If you need a baseball metaphor, think of a baserunner who stole second, thought he could steal third, and is now scrambling to get back ahead of the throw. If you need a financial metaphor, it's a hedge fund frantically trying to unwind its positions before they become worthless -- in effect, the last days of Long-Term Capital Management in 1998.

And the Democratic mission is to make sure they cannot get safely back to normalcy.

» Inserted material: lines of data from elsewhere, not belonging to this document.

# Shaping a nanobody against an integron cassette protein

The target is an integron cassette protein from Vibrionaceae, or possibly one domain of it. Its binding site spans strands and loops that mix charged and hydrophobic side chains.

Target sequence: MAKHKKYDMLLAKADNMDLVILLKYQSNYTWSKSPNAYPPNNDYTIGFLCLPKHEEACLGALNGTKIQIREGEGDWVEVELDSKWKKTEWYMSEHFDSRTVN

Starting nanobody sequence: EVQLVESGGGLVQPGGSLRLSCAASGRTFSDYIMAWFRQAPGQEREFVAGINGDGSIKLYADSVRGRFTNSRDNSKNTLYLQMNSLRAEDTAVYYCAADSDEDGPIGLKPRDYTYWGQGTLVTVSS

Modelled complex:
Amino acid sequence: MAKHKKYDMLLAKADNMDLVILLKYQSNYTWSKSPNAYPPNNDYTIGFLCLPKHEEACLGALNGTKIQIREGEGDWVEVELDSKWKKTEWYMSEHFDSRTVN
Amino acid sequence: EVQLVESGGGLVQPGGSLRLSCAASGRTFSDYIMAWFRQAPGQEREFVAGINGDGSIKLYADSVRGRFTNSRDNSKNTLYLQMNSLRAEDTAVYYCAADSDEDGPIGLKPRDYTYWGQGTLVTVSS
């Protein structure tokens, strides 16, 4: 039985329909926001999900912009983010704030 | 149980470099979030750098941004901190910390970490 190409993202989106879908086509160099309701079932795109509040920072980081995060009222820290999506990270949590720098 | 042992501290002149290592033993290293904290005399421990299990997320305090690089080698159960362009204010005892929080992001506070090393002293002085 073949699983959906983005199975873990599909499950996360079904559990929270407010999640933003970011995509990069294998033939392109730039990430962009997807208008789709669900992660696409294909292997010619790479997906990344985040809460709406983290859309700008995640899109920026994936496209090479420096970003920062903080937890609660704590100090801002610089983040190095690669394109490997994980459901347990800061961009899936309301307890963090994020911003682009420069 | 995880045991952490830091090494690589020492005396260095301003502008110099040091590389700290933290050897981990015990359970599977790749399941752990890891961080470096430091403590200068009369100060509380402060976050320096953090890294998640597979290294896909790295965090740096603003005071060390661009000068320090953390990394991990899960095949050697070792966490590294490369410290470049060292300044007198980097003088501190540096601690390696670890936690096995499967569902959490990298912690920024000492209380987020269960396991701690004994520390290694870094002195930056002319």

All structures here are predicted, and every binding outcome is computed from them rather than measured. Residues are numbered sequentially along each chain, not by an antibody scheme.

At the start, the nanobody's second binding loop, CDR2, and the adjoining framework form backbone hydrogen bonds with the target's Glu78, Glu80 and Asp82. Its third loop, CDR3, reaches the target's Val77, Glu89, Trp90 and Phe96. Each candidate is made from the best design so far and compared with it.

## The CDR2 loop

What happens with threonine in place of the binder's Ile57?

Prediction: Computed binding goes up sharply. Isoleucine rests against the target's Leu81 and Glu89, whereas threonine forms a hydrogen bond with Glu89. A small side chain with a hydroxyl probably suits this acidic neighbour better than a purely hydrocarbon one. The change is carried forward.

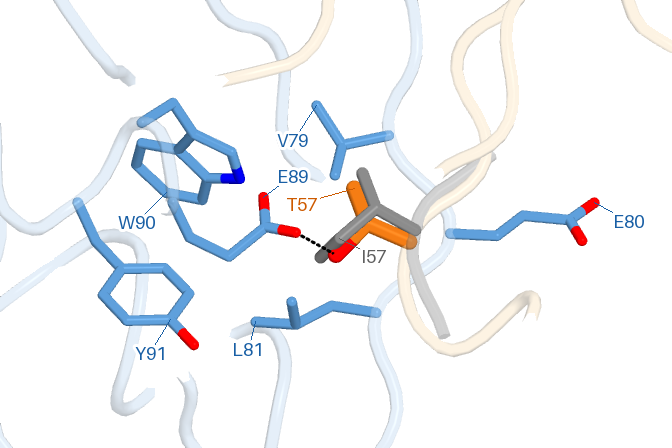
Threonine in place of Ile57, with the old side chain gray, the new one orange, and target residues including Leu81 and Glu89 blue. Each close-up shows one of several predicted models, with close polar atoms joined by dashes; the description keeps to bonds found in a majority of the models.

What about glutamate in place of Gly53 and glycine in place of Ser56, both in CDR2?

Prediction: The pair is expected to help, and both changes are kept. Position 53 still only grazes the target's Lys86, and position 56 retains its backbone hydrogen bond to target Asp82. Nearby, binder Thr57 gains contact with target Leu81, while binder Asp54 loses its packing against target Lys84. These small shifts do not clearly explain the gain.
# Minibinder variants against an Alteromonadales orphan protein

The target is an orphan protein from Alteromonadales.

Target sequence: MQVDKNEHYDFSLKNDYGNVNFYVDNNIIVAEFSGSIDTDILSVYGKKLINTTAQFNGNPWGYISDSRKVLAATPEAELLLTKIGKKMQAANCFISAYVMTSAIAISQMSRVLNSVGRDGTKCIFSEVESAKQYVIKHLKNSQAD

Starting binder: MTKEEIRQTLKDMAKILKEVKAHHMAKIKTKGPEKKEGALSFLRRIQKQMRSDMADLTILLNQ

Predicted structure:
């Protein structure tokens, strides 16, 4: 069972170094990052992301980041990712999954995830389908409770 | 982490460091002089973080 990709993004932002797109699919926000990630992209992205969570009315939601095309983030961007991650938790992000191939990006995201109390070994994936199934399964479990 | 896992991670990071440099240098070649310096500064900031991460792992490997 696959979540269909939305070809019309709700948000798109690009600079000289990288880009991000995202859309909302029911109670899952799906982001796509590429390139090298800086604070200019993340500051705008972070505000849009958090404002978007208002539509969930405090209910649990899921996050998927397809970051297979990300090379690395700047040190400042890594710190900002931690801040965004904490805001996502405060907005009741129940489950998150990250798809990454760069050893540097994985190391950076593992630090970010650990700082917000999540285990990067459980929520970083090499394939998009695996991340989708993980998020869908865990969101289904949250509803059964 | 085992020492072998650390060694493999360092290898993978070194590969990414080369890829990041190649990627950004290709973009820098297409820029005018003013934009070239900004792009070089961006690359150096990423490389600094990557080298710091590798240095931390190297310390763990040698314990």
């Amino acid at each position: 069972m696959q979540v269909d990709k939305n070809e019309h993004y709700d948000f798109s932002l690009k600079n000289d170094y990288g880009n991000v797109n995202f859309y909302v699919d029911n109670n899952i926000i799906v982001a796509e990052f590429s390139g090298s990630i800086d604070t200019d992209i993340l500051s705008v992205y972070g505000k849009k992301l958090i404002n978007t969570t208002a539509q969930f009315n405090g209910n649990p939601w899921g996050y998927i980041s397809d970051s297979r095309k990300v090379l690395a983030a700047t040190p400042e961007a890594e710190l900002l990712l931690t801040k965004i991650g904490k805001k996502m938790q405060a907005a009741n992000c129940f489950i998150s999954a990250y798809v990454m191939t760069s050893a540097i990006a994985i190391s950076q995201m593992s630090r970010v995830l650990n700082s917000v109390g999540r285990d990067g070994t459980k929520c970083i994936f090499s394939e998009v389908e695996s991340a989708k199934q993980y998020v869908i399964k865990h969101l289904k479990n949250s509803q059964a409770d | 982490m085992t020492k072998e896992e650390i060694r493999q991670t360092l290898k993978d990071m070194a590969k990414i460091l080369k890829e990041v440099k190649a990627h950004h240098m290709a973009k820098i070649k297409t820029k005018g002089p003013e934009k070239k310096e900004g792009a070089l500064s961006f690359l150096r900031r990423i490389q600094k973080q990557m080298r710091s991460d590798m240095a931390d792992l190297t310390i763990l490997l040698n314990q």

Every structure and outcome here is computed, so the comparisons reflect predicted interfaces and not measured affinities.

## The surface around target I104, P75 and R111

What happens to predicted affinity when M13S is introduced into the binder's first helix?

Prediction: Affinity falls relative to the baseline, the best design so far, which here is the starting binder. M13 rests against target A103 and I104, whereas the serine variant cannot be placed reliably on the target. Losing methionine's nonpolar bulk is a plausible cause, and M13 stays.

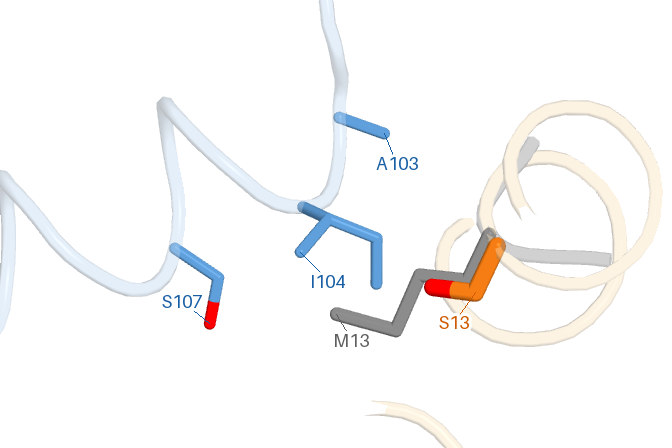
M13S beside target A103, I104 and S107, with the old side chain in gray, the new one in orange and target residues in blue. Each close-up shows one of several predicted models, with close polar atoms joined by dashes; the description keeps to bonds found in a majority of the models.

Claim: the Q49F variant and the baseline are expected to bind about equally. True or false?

What do I mean by normal or equilibrium politics? I'm not using some arcane jargon of political theory, but just the mundane truisms of punditry and political science: Local politics matters. People generally have disdain for Congress but like their own representatives. Wars are stressful and politically unpopular. If you want voters to feel good about the economy, you need to show increases in real hourly wages and in median household income. Swing voters hold the key to elections. Negative campaigns carry a cost, and should be a last resort. A big bipartisan victory gives you more legitimacy than a narrow and partisan one. Women are key swing voters. American voters are usually more comfortable with pragmatic solutions than grand ideological visions.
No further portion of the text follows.